Despite the Consultation Paper’s statement that the consultation does not intend to consider such issues, we note that the Paper requests evidence on the effects of circumvention on a range of issues, such as cybersecurity, public safety, and the disclosure of personal information.Footnote 21 We would hope that these issues are considered in the consultation process and that a holistic approach is taken to the issues at stake and the effects of creating new TPM exceptions.
Fifth, any revisions to the TPM protections should be made with the least amount of disruption to the statutory scheme. The TPM provisions of the Copyright Act are a carefully crafted balance of providing the protection that rights holders need to operate in the digital environment while providing necessary exceptions for limited, specific purposes. New exceptions threaten that balanced scheme.

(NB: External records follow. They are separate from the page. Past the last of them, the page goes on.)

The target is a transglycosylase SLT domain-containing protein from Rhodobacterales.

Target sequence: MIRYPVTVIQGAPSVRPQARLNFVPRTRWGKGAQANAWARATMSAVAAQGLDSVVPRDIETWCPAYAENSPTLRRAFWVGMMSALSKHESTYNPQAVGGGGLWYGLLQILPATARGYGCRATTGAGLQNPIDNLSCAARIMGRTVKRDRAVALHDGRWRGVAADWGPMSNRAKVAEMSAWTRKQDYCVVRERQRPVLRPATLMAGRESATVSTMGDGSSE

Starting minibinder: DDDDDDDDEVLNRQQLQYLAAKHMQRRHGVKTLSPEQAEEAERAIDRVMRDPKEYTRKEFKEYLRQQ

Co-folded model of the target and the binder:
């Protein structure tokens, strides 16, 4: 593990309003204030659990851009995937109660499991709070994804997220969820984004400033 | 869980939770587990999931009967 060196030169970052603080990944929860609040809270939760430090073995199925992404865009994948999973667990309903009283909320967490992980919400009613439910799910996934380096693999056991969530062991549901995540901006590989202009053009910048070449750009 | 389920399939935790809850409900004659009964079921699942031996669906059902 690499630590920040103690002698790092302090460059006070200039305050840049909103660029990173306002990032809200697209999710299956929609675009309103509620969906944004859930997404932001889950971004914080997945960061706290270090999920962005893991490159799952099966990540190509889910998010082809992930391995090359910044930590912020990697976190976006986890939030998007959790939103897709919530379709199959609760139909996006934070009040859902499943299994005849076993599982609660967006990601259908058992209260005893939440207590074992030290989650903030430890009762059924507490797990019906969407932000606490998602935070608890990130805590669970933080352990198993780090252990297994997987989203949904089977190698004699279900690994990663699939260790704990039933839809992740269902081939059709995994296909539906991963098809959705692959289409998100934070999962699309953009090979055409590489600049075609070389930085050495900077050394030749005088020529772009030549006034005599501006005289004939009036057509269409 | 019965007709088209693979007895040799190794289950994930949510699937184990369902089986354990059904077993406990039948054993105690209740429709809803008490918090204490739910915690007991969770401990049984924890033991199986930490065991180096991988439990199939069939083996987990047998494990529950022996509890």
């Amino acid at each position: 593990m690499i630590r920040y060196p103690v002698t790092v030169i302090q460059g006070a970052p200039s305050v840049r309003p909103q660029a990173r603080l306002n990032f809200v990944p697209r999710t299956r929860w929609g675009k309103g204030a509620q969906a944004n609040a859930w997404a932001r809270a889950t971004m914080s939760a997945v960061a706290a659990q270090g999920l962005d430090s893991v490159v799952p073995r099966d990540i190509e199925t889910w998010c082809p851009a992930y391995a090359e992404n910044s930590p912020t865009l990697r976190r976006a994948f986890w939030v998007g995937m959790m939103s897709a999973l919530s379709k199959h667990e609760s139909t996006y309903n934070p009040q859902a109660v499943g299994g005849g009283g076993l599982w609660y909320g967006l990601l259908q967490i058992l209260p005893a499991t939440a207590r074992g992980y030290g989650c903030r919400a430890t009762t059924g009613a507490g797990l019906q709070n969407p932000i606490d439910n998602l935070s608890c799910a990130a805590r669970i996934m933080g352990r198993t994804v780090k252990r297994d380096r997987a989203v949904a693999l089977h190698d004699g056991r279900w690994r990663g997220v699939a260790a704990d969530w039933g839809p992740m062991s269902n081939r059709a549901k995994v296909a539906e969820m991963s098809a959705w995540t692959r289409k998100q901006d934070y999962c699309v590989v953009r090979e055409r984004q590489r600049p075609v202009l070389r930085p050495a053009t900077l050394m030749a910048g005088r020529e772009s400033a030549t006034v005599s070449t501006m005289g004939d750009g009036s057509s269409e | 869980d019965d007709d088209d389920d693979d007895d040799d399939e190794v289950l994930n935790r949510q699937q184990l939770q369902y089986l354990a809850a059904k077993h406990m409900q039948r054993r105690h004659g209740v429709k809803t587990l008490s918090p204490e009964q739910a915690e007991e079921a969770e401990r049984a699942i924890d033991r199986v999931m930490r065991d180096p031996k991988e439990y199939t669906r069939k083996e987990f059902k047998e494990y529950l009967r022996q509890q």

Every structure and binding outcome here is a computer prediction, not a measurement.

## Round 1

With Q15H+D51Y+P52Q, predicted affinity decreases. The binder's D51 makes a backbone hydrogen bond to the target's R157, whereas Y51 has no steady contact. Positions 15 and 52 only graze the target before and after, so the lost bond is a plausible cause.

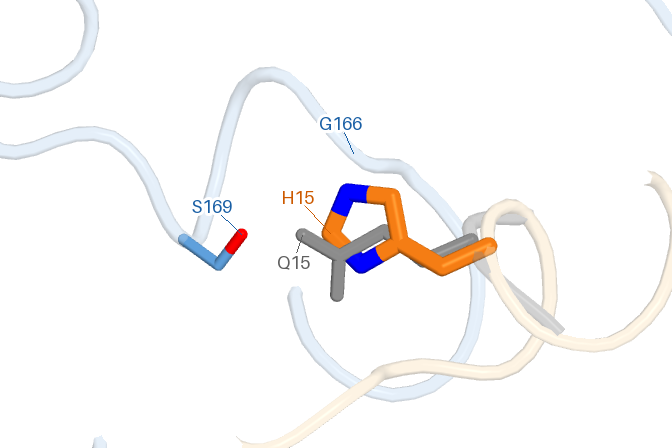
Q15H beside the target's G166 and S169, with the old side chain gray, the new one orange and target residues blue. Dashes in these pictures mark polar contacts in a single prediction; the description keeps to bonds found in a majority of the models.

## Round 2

Music Canada submits that there is no need for statutory amendment of the Copyright Act. As the Consultation Paper notes, “Section 41 of the Act sets out two Governor in Council (GiC) authorities to make regulations.”Footnote 22 Sec. 41.21 allows the GiC to make regulations limiting the scope of the TPM protections to the extent that it would unduly restrict competition in the aftermarket sector, which could encompass both repair and interoperability. The GiC is also empowered to make regulations limiting the scope of the prohibition on circumvention of TPMs for a wide range of specified purposes, including “any other relevant factor.”Footnote 23 As the Consultation Paper notes, this authority “also permits the GiC to make associated regulations to require the owner of the copyright in a work protected by a TPM to provide access to the work, and to “prescribe the manner in which, and the time within which, access is to be provided, as well as any conditions that the owner of the copyright is to comply with.”Footnote 24
Music Canada submits that any new exception is better accommodated through such regulations, rather than a statutory amendment, because they can be narrowly tailored and more easily revised over time to address specific concerns, while avoiding overbreadth or unintended consequences. By contrast, statutory amendments in the copyright realm can take upwards of a decade and do not allow the level of detailed specificity that regulations can provide.
Sixth and finally, Canada must ensure that any new exceptions do not conflict with Canada’s obligations to protect TPMs under the WIPO Treaties and trade agreements such as the Canada-United States-Mexico Agreement (CUSMA).
Music Canada thanks the Government for the opportunity to submit on these issues. We are happy to answer any questions or provide any further information that would be helpful.